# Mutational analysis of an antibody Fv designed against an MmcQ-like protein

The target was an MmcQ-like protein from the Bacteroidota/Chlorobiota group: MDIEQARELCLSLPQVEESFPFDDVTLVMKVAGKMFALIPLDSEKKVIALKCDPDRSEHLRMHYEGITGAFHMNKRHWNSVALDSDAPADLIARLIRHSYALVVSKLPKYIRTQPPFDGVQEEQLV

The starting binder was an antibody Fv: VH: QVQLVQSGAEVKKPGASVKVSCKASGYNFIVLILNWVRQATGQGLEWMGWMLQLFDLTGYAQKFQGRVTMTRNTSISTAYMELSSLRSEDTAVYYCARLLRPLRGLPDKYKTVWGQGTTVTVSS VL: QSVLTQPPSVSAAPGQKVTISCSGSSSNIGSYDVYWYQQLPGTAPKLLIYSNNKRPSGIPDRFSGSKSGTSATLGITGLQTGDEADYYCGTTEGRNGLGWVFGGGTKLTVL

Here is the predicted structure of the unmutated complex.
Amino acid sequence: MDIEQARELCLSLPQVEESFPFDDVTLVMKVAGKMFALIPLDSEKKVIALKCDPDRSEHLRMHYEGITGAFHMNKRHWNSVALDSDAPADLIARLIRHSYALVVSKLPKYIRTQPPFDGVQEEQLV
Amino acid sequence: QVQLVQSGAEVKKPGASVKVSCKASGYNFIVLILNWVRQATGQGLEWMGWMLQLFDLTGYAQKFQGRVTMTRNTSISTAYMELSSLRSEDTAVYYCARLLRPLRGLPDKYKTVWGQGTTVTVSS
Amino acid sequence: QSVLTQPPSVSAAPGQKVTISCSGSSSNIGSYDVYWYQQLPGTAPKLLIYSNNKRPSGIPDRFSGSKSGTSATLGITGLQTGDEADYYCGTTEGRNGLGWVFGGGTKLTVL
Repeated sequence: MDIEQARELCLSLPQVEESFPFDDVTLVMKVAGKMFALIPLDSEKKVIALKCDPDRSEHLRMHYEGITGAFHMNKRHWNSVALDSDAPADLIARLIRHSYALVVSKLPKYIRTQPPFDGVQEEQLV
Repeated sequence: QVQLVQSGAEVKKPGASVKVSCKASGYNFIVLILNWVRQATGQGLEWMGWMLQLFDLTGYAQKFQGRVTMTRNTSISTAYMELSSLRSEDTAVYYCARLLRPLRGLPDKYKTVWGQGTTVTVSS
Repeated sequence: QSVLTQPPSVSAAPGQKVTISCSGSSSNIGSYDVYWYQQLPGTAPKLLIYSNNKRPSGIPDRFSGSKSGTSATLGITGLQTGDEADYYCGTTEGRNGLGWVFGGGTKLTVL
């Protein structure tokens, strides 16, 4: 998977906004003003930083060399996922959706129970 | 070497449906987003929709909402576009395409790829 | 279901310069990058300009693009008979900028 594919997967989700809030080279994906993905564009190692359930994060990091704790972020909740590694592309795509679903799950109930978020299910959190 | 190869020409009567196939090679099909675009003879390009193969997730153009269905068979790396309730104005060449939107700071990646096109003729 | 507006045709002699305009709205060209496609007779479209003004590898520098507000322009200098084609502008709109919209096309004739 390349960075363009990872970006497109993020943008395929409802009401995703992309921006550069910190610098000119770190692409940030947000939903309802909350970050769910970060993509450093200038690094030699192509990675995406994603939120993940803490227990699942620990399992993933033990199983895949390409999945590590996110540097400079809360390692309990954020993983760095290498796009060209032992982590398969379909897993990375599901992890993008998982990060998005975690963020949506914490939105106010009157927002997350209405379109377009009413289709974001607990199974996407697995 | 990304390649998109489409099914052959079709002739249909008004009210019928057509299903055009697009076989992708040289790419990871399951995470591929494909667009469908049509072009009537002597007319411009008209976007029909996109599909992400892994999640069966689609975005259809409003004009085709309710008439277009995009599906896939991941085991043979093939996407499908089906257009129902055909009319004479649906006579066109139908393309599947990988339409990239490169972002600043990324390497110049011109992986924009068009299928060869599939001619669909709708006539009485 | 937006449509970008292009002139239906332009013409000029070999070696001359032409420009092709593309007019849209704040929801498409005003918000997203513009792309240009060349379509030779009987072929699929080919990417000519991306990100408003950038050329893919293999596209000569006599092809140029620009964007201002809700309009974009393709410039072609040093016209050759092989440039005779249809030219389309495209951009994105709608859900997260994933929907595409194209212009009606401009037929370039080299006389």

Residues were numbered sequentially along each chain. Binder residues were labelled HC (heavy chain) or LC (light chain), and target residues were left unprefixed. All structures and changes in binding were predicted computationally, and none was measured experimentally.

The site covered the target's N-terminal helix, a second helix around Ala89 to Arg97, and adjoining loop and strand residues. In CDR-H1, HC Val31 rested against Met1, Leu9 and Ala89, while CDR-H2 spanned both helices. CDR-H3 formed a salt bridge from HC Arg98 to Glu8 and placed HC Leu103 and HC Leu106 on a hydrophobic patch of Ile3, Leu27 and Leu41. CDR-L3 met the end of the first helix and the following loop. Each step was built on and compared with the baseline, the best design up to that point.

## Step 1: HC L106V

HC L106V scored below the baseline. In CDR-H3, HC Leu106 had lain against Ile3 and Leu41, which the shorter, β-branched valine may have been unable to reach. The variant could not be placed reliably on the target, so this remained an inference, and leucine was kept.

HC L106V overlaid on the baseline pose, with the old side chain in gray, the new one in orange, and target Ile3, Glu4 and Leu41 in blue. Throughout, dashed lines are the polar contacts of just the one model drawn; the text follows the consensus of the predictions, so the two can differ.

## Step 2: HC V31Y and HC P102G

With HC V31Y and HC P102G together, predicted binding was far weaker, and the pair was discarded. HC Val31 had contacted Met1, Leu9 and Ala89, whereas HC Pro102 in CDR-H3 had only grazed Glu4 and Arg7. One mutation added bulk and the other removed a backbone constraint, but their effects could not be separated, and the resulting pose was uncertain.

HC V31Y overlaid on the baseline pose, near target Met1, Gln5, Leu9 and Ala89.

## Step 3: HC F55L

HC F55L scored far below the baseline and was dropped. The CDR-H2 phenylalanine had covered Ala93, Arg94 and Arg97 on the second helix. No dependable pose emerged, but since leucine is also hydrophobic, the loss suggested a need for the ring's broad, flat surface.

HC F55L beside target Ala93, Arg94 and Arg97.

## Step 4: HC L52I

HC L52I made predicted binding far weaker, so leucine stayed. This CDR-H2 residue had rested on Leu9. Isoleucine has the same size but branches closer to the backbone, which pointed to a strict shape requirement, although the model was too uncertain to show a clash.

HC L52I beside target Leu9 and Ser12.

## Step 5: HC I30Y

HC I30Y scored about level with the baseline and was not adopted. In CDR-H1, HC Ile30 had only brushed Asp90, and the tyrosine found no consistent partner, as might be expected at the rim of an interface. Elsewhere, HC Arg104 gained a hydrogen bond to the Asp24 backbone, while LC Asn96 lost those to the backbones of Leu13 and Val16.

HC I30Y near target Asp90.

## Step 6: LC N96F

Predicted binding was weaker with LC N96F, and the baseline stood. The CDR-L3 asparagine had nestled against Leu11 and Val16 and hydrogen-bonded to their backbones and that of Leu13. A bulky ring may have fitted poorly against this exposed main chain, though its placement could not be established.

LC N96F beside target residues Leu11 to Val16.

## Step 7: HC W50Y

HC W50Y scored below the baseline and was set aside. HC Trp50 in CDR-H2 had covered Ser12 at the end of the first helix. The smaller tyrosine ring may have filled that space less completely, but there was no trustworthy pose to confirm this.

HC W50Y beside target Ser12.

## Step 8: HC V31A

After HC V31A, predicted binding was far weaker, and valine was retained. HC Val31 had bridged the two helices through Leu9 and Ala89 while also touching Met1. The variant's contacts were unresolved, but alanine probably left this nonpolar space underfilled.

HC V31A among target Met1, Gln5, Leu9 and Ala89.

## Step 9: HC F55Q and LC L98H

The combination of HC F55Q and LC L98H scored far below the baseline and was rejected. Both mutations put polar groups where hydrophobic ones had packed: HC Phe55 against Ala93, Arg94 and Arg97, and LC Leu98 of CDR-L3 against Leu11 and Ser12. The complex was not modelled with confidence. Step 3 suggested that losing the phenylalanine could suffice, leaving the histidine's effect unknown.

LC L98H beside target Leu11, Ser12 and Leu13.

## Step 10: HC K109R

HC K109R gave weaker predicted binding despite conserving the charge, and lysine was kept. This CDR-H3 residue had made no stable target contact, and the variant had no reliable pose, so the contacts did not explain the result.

- **BRIEF**
Within the material above, copy exactly the lines from the line that holds "HC W50Y beside target Ser12." up to and including the line that holds "After HC V31A, predicted".

- **ANSWER TO THIS PROBLEM**
HC W50Y beside target Ser12.

## Step 8: HC V31A

After HC V31A, predicted binding was far weaker, and valine was retained. HC Val31 had bridged the two helices through Leu9 and Ala89 while also touching Met1. The variant's contacts were unresolved, but alanine probably left this nonpolar space underfilled.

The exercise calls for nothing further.